Matahari tersenyum lebar menyapa bumi pagi ini. Membangunkan jiwa - jiwa yang penuh semangat, seperti siswi yang satu ini. Suara hentakan kakinya menggema di seluruh penjuru koridor. Ia berlari cukup kencang dengan diselingi nafas terengahnya.
Di belakangnya, terlihat seorang lelaki paruh baya dengan kumis tebal maskulinnya. Yang siap membuat semua orang menatapnya ngeri. Belum lagi tongkat rotan yang berada di genggamannya.
Di kejar - kejar oleh guru bk dan beberapa anggota osis adalah sarapan pagi bagi seorang Rebecca. Gadis itu tak pernah bosan menghadapi setiap paginya yang akan sama seperti ini. Bahkan, ia merasa begitu bahagia bisa berlarian kesana kemari dan tertawa.
"Hey, hey!" teriak Pak Budiman, begitu keras.
Masih dengan larinya, Rebecca menoleh singkat kearah Pak Budiman yang tertinggal jauh di belakangnya. Gadis itu terkikik geli. Selalu saja seperti ini. Pak Budiman tidak pernah berhasil mengejarnya sampai jauh. Di tengah jalan, guru bimbingan konseling kesayangannya itu selalu menyerah.
Geram karena di tertawakan oleh siswi terbandelnya ini, Pak Budiman lantas menyuruh beberapa anggota osis yang ada untuk mengejar Rebecca. Rebecca pun menghentikan larinya ketika melihat Pak Budiman berhenti mengejarnya.
"Lah.. kok, udah nyerah sih, Pak? Ah, bapak nggak seru, ih," rengek Rebecca.
Yang sedetik kemudian, ia kembali berlari ketika melihat raut muka Pak Budiman memerah menahan amarah.
Rebecca kembali terkikik, melihat di belakangnya terdapat beberapa osis laki - laki yang bersiap untuk mengejarnya. Rebecca menjulurkan lidahnya. Kemudian, ia kembali berlari menyusuri koridor.

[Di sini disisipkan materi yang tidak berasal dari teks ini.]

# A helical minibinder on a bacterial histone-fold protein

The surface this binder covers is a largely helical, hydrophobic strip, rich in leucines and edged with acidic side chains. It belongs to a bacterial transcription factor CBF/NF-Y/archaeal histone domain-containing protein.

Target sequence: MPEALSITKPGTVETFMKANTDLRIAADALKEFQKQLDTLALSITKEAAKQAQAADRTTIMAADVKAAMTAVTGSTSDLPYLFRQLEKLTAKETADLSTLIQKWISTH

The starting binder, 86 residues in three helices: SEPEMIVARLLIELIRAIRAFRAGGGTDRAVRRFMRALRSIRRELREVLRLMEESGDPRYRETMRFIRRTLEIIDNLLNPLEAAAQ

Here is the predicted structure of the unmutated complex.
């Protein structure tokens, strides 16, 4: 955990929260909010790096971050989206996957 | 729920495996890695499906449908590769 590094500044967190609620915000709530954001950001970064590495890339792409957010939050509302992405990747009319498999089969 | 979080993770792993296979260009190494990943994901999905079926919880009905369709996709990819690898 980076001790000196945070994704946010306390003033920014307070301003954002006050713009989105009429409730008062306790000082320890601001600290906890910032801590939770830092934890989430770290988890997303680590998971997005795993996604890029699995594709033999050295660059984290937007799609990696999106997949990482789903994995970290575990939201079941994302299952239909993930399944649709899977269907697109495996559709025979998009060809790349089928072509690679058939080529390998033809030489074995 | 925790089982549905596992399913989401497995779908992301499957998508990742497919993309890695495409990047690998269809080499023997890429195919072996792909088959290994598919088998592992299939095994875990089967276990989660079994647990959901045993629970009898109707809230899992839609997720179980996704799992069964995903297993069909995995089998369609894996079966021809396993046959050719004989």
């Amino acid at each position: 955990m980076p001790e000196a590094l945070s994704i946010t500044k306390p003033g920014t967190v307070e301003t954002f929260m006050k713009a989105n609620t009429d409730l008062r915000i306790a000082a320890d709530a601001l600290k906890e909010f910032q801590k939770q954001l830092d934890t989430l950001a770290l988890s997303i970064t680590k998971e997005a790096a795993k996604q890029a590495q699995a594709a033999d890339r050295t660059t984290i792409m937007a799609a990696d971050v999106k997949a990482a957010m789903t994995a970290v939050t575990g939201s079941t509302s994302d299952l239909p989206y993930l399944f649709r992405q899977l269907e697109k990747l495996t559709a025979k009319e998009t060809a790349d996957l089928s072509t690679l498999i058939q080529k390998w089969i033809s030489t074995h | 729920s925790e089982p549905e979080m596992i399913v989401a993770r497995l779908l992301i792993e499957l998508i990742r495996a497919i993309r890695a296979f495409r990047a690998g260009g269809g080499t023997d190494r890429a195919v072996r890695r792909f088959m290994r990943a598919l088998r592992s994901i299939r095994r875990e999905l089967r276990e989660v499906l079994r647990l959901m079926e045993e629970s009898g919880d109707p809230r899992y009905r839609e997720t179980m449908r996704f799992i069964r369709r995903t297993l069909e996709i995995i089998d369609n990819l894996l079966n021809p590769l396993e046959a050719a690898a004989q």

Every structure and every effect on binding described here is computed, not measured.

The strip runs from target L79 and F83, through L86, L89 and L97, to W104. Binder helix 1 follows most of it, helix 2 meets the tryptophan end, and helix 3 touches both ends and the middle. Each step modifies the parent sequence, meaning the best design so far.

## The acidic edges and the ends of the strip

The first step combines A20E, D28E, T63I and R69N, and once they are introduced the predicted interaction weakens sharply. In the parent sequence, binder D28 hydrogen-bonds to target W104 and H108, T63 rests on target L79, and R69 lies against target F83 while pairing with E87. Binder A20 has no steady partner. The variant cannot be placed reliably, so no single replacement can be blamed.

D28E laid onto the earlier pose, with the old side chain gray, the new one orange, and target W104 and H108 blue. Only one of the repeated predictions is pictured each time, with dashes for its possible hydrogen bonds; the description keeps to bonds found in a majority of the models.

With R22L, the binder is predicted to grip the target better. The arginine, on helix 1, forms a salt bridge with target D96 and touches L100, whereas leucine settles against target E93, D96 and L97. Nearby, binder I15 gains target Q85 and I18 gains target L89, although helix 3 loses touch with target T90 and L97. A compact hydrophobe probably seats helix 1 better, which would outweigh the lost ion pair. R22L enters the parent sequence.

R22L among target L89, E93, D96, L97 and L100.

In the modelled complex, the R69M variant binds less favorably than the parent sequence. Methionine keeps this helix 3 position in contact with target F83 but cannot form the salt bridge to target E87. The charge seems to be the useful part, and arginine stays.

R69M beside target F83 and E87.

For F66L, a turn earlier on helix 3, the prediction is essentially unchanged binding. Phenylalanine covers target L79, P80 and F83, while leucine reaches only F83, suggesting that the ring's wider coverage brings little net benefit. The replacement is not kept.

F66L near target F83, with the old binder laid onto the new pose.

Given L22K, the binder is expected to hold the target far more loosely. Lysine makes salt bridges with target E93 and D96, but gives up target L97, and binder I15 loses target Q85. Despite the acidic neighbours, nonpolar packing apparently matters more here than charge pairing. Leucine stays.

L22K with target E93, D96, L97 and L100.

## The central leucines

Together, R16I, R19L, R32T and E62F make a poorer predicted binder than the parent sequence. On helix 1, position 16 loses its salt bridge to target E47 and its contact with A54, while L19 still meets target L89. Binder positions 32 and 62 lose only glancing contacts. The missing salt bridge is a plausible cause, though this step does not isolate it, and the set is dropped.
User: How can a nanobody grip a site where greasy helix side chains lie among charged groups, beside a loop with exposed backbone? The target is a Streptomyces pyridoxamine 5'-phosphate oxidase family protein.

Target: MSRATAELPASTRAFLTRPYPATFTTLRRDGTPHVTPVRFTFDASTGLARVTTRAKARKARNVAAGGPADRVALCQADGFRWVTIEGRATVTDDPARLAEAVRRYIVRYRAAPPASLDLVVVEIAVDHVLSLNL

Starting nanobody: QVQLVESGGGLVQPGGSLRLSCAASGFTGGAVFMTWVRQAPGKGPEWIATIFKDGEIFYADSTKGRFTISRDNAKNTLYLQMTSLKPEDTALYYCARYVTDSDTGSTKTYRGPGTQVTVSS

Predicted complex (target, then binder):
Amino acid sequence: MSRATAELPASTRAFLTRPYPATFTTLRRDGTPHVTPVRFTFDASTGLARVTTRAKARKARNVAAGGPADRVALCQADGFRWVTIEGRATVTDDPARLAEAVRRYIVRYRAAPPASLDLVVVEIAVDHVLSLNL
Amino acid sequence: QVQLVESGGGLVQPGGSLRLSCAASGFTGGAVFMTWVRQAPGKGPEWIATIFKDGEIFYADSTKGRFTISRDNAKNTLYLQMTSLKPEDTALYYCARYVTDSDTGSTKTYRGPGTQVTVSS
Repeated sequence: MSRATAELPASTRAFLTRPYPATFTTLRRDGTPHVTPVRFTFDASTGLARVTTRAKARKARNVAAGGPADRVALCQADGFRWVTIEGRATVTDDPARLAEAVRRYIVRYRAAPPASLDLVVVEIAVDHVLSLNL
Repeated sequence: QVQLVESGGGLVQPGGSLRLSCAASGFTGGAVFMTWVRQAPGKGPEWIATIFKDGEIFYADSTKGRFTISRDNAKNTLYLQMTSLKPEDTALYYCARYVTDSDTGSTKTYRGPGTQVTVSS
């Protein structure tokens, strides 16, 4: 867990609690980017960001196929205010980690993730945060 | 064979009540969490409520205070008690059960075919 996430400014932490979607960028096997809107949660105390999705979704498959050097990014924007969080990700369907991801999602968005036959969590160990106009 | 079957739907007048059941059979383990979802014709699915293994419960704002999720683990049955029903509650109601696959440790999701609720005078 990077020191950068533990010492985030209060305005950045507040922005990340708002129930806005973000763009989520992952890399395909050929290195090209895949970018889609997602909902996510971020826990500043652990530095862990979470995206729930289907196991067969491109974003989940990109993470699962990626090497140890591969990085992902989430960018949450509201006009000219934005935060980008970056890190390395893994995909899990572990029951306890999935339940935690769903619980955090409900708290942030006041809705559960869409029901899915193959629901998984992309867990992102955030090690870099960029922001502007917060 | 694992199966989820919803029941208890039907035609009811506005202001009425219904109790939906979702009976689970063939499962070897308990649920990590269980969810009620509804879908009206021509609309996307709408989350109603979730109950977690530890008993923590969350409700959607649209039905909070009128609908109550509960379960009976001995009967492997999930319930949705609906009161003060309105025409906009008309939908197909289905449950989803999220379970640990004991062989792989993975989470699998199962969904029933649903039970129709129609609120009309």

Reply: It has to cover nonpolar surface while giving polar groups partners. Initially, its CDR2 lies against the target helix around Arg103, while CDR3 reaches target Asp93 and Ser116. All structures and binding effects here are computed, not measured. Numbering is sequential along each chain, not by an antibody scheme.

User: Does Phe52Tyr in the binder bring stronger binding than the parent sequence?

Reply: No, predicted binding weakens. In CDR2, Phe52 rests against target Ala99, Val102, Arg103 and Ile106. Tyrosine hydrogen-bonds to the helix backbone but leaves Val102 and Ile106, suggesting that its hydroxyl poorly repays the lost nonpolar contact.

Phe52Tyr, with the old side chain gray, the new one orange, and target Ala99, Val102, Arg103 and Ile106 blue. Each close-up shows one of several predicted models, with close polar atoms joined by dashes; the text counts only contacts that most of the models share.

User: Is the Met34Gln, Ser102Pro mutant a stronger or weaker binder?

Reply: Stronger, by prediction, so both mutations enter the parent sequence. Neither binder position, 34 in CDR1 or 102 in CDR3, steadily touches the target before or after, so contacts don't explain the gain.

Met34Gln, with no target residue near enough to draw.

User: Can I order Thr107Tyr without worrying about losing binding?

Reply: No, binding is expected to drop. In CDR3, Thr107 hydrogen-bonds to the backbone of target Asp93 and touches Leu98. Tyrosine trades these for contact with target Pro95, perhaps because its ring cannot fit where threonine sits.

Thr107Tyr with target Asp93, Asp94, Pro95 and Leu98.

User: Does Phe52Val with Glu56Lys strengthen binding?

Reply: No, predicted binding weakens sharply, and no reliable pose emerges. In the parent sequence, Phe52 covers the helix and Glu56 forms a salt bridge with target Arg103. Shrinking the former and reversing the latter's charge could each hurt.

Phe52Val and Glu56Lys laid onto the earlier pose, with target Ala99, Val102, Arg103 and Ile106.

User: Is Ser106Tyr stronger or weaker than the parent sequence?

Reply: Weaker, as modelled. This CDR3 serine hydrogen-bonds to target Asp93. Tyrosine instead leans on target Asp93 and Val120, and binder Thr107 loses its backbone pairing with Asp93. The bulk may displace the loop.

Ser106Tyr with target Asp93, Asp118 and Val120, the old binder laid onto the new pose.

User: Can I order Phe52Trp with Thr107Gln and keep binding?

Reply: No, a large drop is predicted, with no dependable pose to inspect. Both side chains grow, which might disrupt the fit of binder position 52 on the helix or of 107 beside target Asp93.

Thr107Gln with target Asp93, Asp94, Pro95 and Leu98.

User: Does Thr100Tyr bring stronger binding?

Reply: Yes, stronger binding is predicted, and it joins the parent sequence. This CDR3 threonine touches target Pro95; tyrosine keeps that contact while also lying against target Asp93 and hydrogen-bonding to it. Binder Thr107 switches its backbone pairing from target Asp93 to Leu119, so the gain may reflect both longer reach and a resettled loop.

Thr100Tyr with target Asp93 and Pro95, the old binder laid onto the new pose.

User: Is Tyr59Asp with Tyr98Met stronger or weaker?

Jangan lupakan bagaimana reaksi siswa - siswi lain yang berlalu - lalang di sepanjang koridor. Mau tak mau, mereka terpaksa menghentikan langkah kaki mereka. Mereka hanya bisa menggelengkan kepala, sembari tetap membuka jalan kepada si pentolan sekolah itu. Entah kapan gadis itu berhenti berulah.
Kaki jenjang Rebecca terhenti, begitu ia sampai di depan toilet putri. Tanpa ba bi bu lagi, ia masuk kedalam salah satu bilik toilet. Gadis itu menarik nafas panjang untuk menenangkan nafasnya. Tangan lentiknya juga ikut mengipas - ngipas di depan wajah agar mendapat udara yang segar.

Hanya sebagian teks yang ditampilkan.